Performance Analysis

The preceding information shows that there are many profile data files and the analysis methods are flexible. The following introduces several important files and corresponding analysis methods.

  • View the msprof*.json file to check the running timeline information of an AI job from a holistic perspective and analyze possible bottlenecks.
    Figure 5 Example of the msprof*.json file
    • Area 1: data at the CANN layer, including the time consumption data of components (such as AscendCL and Runtime) and nodes (operators).
    • Area 2: bottom-layer NPU data, including the time consumption data and iteration trace data of each task stream under Ascend Hardware and other Ascend AI Processor system data.
    • Area 3: details about each operator and API in a timeline (displayed when you click a timeline color block).

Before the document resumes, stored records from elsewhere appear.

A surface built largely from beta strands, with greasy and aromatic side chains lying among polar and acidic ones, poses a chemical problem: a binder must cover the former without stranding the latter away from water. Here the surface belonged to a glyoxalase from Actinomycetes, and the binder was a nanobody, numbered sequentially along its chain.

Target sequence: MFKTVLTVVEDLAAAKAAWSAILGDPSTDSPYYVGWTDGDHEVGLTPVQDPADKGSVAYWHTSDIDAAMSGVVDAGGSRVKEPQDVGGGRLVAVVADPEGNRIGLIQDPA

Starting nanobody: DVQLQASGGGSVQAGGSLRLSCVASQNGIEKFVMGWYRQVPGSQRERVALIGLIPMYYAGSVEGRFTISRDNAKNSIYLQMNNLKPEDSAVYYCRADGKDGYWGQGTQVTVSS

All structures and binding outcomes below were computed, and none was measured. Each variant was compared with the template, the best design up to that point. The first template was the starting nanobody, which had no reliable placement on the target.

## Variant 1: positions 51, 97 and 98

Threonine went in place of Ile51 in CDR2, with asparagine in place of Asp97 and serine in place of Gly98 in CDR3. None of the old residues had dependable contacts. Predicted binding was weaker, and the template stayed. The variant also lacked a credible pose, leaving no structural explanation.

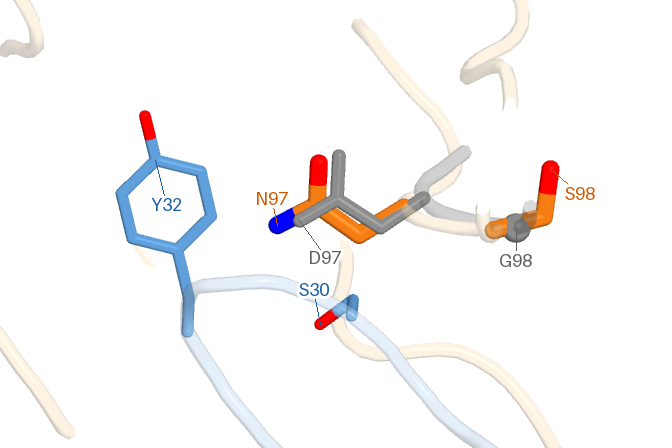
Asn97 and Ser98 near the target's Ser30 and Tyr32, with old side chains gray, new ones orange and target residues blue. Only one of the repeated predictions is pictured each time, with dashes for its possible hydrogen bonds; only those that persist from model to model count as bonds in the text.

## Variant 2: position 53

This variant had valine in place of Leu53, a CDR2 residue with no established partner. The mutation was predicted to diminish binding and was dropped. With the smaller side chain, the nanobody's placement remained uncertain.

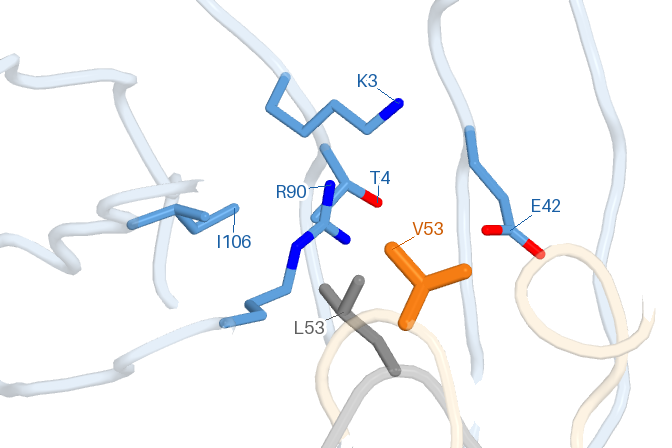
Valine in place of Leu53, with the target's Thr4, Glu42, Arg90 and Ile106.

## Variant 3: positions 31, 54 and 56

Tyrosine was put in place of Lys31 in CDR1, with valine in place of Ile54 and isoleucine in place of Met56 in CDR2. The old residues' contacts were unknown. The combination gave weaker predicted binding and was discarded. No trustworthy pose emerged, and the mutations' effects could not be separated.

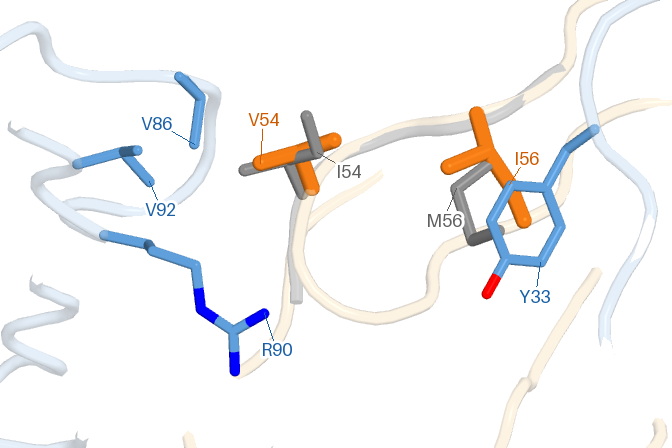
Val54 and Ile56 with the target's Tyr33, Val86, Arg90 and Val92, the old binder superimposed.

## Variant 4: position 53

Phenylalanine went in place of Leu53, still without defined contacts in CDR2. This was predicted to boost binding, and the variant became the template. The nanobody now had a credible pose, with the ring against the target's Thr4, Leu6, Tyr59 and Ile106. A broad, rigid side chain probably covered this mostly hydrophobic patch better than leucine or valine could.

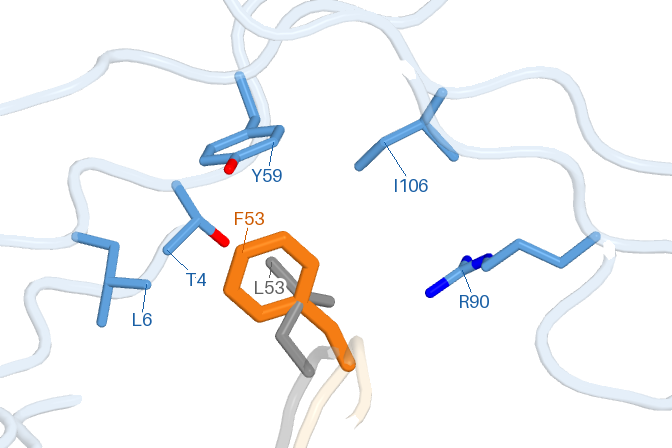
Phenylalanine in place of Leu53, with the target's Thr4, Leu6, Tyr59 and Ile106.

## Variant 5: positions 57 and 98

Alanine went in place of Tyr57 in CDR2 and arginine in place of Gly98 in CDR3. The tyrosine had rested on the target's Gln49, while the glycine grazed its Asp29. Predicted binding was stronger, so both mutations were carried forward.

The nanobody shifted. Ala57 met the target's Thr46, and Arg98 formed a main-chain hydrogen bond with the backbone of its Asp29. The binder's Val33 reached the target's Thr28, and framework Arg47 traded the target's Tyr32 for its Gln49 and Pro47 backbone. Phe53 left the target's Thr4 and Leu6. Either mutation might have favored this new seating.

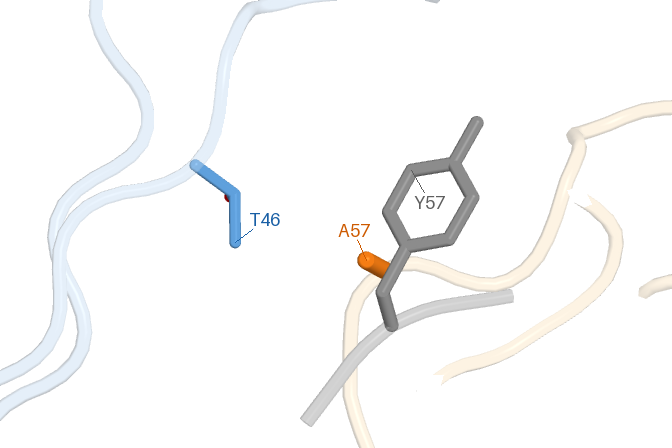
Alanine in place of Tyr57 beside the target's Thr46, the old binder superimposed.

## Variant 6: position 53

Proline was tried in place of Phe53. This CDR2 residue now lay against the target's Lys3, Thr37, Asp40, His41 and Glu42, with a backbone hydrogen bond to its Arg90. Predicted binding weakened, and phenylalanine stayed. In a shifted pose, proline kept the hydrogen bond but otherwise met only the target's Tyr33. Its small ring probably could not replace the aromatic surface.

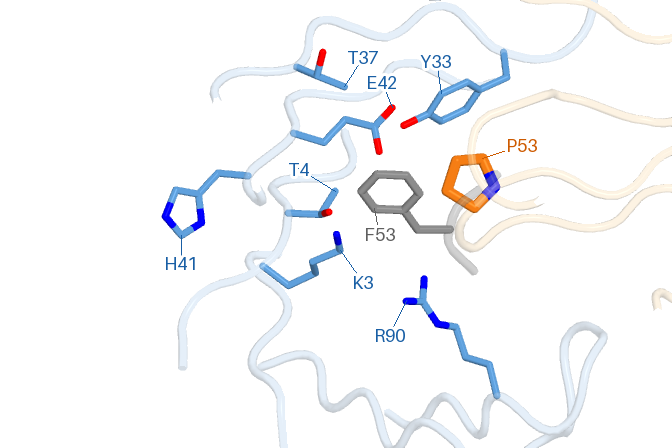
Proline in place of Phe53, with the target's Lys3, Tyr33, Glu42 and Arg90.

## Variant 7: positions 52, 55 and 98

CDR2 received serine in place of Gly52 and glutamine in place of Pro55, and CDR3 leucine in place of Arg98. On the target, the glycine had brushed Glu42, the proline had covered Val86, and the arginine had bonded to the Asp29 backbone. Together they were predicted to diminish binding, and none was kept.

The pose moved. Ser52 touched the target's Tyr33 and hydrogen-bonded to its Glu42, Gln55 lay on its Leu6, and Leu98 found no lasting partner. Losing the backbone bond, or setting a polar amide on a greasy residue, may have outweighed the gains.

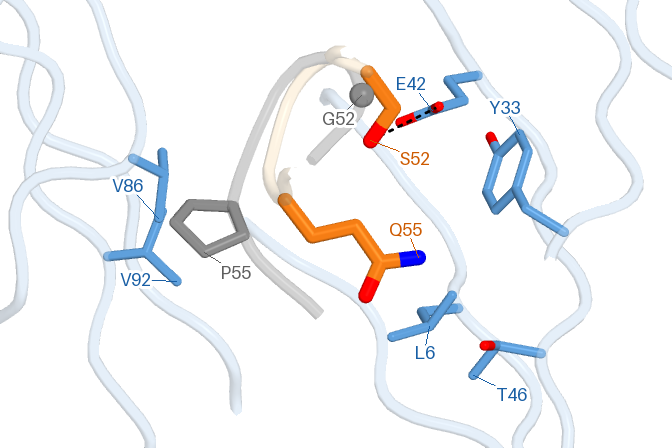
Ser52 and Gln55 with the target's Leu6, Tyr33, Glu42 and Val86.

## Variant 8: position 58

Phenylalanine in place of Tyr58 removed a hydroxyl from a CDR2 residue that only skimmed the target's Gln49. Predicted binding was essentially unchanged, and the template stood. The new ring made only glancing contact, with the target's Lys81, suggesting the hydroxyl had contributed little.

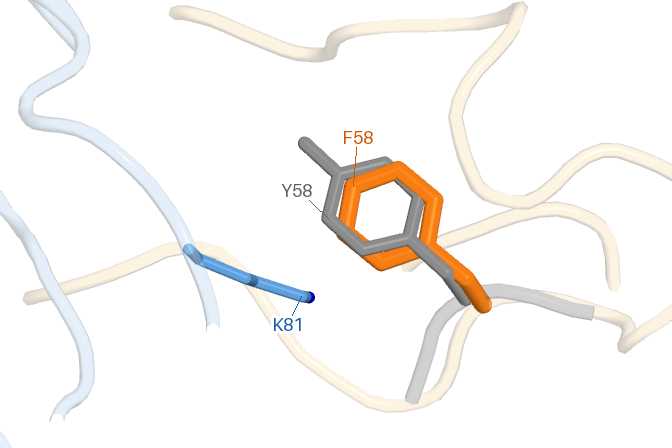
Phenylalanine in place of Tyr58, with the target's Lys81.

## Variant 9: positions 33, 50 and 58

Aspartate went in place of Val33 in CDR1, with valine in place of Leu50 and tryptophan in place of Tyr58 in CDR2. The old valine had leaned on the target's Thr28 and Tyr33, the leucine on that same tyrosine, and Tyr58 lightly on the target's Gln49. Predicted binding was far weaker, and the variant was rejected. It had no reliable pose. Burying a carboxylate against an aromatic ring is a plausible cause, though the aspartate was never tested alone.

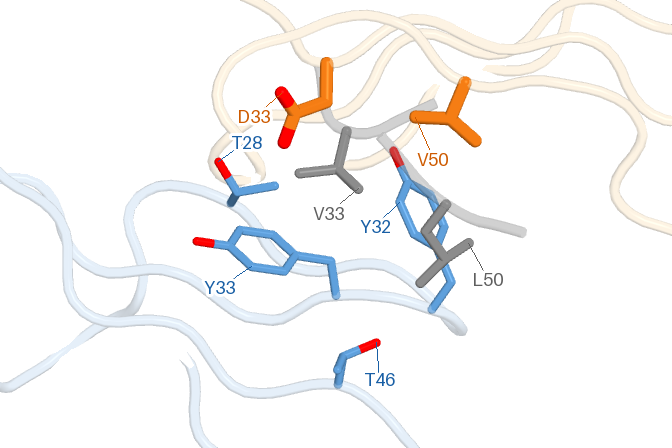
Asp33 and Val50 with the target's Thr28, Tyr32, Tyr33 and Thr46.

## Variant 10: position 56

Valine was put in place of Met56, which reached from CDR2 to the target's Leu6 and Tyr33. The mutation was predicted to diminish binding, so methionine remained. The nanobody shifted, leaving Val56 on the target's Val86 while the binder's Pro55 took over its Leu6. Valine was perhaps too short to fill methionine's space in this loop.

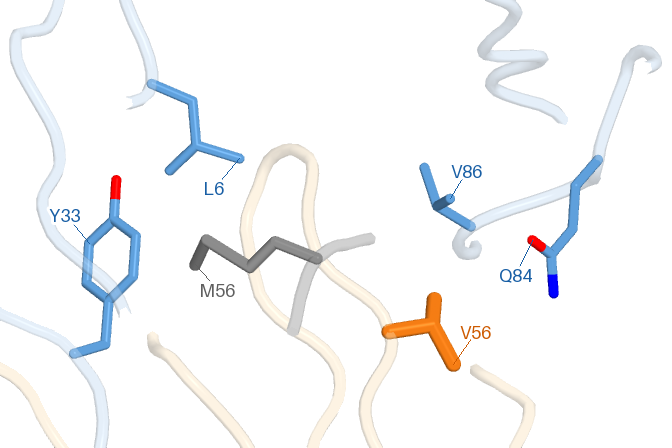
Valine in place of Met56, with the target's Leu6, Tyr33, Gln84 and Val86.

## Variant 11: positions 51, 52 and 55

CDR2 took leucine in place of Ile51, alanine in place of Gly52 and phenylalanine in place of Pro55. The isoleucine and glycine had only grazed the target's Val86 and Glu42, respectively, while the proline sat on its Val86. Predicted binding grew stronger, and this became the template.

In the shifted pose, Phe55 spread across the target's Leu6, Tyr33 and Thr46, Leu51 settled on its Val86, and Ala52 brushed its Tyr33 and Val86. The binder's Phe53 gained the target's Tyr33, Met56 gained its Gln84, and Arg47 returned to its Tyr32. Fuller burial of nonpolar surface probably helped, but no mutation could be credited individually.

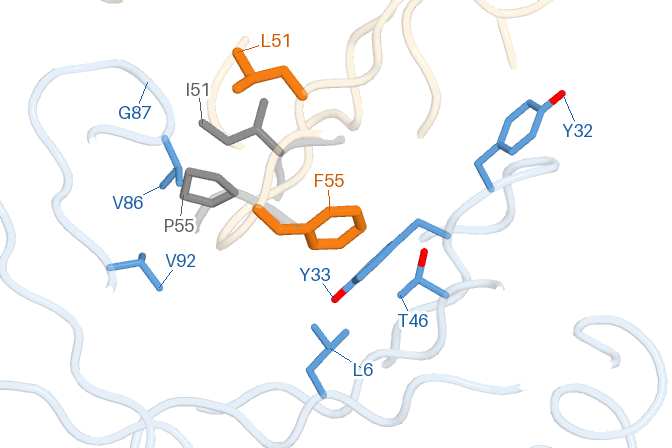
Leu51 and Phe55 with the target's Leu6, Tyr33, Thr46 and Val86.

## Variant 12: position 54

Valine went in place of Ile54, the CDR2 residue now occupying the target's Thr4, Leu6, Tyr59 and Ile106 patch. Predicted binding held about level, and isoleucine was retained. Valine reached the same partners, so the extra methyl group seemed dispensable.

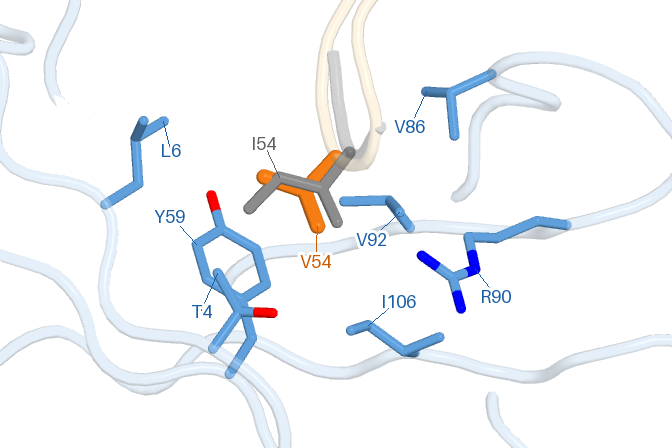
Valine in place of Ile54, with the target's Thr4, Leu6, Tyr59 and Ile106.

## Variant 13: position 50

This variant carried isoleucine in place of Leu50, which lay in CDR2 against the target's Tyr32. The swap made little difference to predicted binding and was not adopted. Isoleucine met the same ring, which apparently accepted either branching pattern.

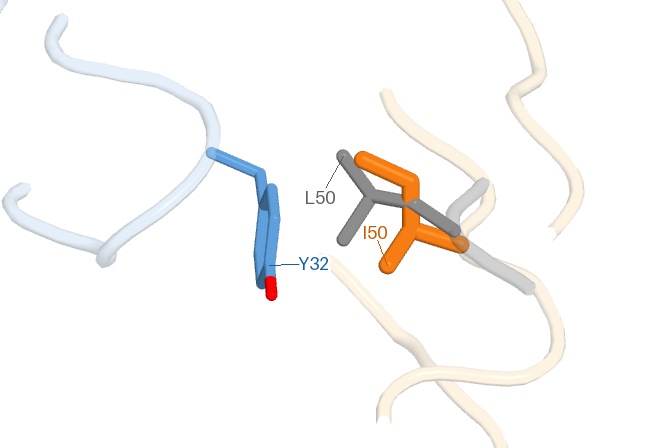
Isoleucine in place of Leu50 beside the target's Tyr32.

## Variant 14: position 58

    From the above figure, we can roughly analyze the APIs, operators, and task streams that take a long time. Then, find the corresponding delivery relationship based on the arrow directions, analyze the specific bottom-layer tasks that take a lot of time during the inference process, check the time-consuming APIs and operators in area 3, and perform quantitative analysis based on the .csv file to locate the performance bottlenecks.

  • Analyze the op_statistic_*.csv file to obtain the total calling time and total number of calls of each type of operators, check whether there are any operators with long total execution time, and analyze whether there is any optimization space for these operators.
    Figure 6 Example of the op_statistic_*.csv file

    You can sort the operators by Total Time to find out which type of operators takes a long time.

  • Analyze the op_summary_*.csv file to obtain the basic information and time consumption of a specific operator, find the operator with high time consumption, and check whether there is any optimization space for the operator.
    Figure 7 Example of the op_summary_*.csv file

    The Task Duration field specifies the operator time consumption. You can sort operators by Task Duration to find time-consuming operators, or sort them by Task Type to view the time-consuming operators running on different cores (AI Core and AI CPU).